Come hai scelto lʼidea per il racconto che è stato inserito nella raccolta?
«L’idea è nata dopo una cena consumata a casa nostra a cui aveva preso parte il miglior amico di mio marito. È nata quindi in maniera molto familiare e piacevole. Unica nota dolente della serata le riflessioni di Gianluca, lʼamico appunto, che stava attraversando un periodo di grande disillusione e rassegnazione nei confronti della sua situazione lavorativa e del suo futuro. Lʼincertezza di fronte a tutto era quindi la parola predominante: di qui la sua idea ormai rassegnata alla partenza, all’abbandono (per la seconda volta, ma forse ora definitiva) dei suoi luoghi, dei suoi cari, degli amici, dell’Italia.»
Che cosa significa per te la precarietà del lavoro e della vita?
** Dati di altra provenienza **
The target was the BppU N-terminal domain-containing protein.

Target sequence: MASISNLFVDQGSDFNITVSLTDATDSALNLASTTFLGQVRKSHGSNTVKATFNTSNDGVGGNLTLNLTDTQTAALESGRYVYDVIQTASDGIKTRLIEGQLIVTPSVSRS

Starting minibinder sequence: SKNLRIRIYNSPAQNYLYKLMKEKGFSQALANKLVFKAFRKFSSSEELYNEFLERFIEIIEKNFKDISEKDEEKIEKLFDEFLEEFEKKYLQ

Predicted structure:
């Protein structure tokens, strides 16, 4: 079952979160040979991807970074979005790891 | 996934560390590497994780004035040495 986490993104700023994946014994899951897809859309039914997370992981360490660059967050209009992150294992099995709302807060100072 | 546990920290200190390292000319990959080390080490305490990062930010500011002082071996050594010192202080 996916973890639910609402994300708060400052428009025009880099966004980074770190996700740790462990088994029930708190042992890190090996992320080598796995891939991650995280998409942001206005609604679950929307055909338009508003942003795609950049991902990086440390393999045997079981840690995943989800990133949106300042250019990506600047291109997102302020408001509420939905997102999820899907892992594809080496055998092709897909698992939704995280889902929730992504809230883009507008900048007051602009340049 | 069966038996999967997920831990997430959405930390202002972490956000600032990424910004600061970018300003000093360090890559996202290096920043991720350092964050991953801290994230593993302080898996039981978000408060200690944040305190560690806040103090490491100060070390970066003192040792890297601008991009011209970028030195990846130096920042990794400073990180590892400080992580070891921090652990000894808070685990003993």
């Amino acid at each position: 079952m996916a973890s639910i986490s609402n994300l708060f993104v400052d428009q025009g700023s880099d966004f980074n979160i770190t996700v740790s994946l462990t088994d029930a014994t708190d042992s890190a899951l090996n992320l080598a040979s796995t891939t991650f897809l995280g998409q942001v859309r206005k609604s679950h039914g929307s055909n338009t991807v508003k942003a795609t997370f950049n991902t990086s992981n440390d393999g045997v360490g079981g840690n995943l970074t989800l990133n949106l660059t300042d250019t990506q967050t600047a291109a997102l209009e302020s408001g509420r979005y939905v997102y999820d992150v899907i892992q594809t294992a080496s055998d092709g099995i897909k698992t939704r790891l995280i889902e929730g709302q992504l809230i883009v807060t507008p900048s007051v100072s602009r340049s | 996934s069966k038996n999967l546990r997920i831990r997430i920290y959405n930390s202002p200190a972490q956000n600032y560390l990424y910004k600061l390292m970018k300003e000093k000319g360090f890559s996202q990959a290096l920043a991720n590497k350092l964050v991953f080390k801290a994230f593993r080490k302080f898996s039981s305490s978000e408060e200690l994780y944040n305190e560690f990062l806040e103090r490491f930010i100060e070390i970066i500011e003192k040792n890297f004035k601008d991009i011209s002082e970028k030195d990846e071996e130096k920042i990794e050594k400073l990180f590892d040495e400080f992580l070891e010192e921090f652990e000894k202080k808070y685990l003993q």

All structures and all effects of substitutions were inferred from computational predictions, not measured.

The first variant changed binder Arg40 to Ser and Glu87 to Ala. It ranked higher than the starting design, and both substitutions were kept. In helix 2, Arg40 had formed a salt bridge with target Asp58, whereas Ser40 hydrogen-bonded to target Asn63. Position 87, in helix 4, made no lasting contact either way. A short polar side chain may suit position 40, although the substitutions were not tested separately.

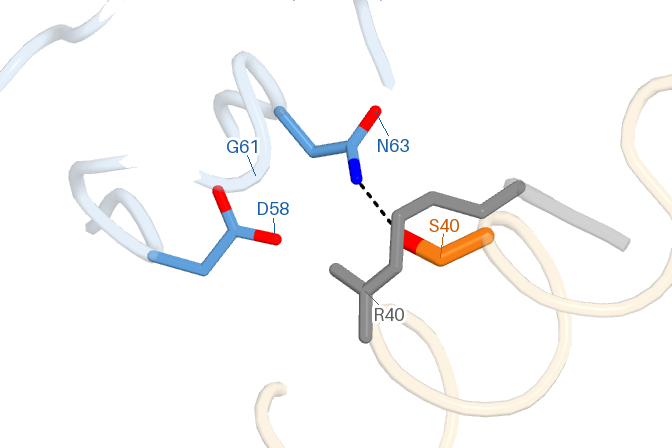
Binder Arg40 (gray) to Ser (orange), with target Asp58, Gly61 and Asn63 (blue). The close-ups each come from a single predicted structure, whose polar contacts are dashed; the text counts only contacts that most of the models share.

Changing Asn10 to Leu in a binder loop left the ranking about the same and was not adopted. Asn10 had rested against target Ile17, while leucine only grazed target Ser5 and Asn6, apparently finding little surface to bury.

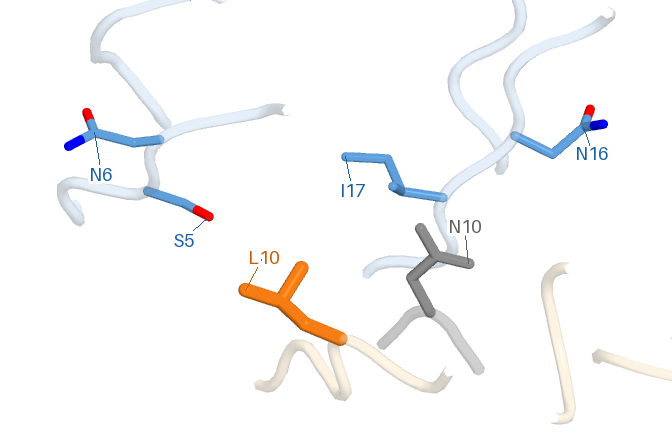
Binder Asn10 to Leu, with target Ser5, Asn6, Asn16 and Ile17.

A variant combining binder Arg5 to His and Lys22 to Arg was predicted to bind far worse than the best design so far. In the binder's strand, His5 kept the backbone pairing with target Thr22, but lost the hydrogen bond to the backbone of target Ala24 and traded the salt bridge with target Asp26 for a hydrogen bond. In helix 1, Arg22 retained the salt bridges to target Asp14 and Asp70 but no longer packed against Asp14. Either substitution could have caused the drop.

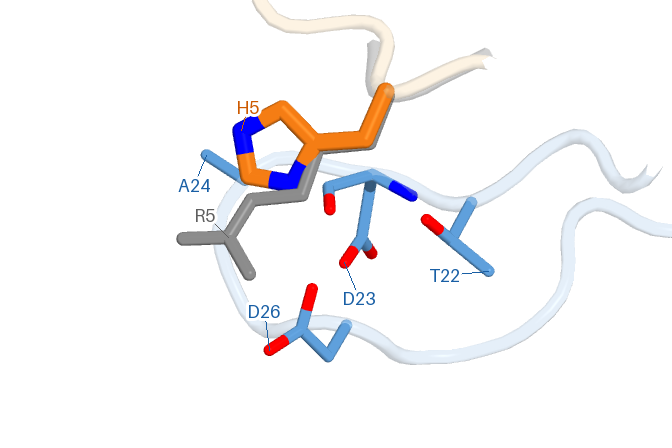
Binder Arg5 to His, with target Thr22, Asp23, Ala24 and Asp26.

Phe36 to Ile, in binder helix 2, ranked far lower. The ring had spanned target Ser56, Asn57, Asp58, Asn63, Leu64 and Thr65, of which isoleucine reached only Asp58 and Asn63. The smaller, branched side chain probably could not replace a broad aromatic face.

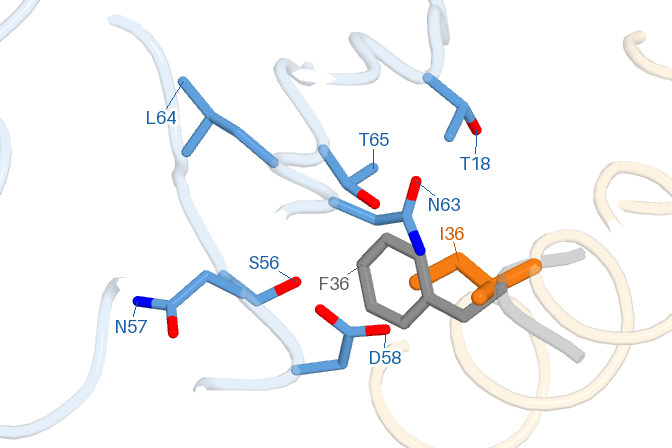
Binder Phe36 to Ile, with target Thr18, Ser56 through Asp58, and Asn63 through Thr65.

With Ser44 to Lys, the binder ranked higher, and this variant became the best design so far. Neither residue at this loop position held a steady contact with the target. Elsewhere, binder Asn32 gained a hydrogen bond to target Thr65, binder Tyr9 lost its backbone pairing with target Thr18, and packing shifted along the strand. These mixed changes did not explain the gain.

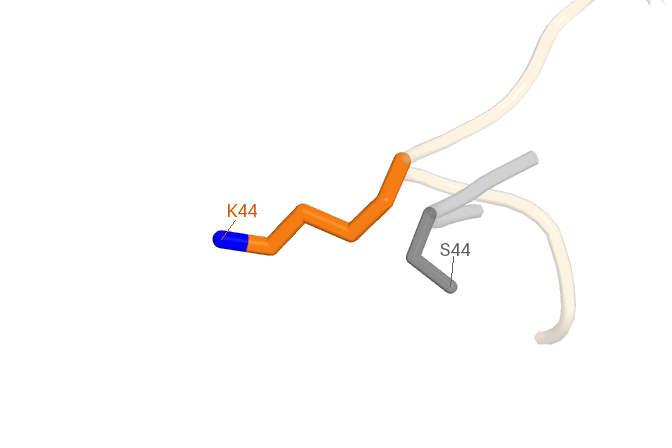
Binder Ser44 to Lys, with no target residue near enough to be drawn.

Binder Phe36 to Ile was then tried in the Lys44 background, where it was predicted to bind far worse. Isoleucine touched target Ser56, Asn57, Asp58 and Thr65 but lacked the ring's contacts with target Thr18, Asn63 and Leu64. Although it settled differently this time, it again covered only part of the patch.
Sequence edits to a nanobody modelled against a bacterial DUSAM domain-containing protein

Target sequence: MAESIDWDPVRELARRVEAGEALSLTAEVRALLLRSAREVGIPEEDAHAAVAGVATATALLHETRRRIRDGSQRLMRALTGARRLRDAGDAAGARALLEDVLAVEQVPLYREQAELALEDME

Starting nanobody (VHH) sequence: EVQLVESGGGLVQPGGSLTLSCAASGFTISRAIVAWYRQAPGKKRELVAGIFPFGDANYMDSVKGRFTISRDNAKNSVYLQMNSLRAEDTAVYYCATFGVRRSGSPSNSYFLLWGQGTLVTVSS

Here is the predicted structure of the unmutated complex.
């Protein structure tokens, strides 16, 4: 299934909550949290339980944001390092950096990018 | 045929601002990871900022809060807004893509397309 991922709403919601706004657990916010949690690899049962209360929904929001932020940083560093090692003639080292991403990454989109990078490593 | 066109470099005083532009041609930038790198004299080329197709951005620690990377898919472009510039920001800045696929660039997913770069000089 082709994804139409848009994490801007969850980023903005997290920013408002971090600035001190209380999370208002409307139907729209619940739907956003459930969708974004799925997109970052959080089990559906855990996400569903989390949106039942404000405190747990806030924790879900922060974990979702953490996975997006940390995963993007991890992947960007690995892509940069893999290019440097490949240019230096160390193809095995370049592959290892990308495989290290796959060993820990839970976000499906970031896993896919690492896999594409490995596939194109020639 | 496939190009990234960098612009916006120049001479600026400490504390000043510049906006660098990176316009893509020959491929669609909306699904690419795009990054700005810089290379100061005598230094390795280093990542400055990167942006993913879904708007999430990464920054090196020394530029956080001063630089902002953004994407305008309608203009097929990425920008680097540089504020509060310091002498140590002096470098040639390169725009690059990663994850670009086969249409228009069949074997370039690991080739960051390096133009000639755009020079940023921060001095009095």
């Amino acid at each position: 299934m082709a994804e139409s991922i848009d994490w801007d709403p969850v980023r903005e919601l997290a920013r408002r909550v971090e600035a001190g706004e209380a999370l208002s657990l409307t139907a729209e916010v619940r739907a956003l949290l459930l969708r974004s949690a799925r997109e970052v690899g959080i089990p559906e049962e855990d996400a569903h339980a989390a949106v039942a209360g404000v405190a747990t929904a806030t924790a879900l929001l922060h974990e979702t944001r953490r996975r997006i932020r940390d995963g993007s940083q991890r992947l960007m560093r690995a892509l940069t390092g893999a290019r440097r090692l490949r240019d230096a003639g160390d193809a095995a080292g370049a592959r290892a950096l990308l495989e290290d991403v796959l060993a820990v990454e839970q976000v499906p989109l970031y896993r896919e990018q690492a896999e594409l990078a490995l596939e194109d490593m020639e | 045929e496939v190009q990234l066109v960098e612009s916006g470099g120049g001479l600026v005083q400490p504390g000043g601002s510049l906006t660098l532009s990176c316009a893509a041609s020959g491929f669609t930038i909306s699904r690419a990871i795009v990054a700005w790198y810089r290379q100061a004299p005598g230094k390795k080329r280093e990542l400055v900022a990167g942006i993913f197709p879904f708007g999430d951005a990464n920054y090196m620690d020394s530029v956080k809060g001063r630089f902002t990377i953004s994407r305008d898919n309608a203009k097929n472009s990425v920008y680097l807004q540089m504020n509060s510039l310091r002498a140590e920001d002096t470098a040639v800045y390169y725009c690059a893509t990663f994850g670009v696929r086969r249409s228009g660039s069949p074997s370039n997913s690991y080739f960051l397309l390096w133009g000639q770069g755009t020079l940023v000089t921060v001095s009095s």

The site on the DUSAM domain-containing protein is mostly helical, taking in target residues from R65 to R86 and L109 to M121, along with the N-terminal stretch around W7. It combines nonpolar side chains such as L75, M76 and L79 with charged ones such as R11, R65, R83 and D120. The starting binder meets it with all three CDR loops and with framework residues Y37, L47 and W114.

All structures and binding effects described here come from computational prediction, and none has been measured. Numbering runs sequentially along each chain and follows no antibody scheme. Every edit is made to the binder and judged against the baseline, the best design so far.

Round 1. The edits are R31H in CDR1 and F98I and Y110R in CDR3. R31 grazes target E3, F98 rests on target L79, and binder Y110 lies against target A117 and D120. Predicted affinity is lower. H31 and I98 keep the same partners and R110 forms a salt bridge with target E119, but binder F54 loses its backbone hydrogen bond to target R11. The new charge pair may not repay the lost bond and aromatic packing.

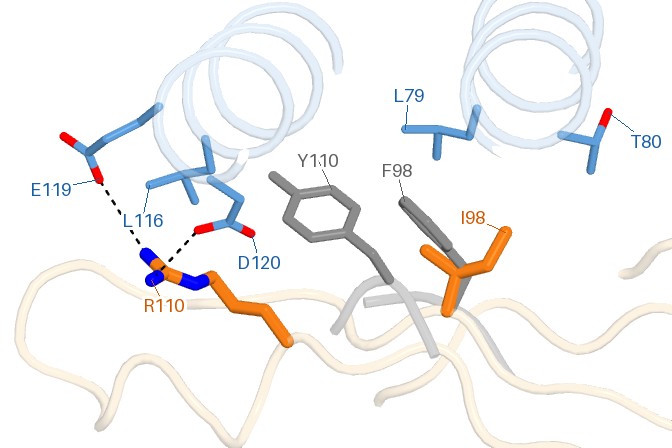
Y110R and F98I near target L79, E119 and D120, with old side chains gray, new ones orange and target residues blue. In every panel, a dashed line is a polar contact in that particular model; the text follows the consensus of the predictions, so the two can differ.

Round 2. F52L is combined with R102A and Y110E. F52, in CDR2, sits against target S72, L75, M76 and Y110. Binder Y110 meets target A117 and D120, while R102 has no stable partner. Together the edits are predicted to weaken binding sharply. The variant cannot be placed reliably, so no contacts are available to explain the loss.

«Quello che mi colpiva delle riflessioni malinconiche di Gianluca in quella nostra cena era il concetto di dilatazione della sua precarietà. La mancanza di una condizione lavorativa stabile che gli consentisse un margine di autonomia, lo portava a esercitare una serie di limitazioni, condizionamenti anche quotidiani (la rinuncia a un’uscita di troppo, a un viaggio…) per cui era come se tutto intorno gli suggerisse che l’unica speranza per lui era nel rifare la valigia e andare lontano. La sua precarietà era persino sentimentale, perché quando ci si sente a un bivio così, è meglio non lasciarsi andare, meglio non coinvolgersi in altre storie ed evitare di restar delusi e di deludere. Analogamente il suo lavoro di educatore lo portava a scontrarsi con l’esistenza precaria di profughi ed extracomunitari in fuga da vite ancor più precarie di quella di Gianluca.»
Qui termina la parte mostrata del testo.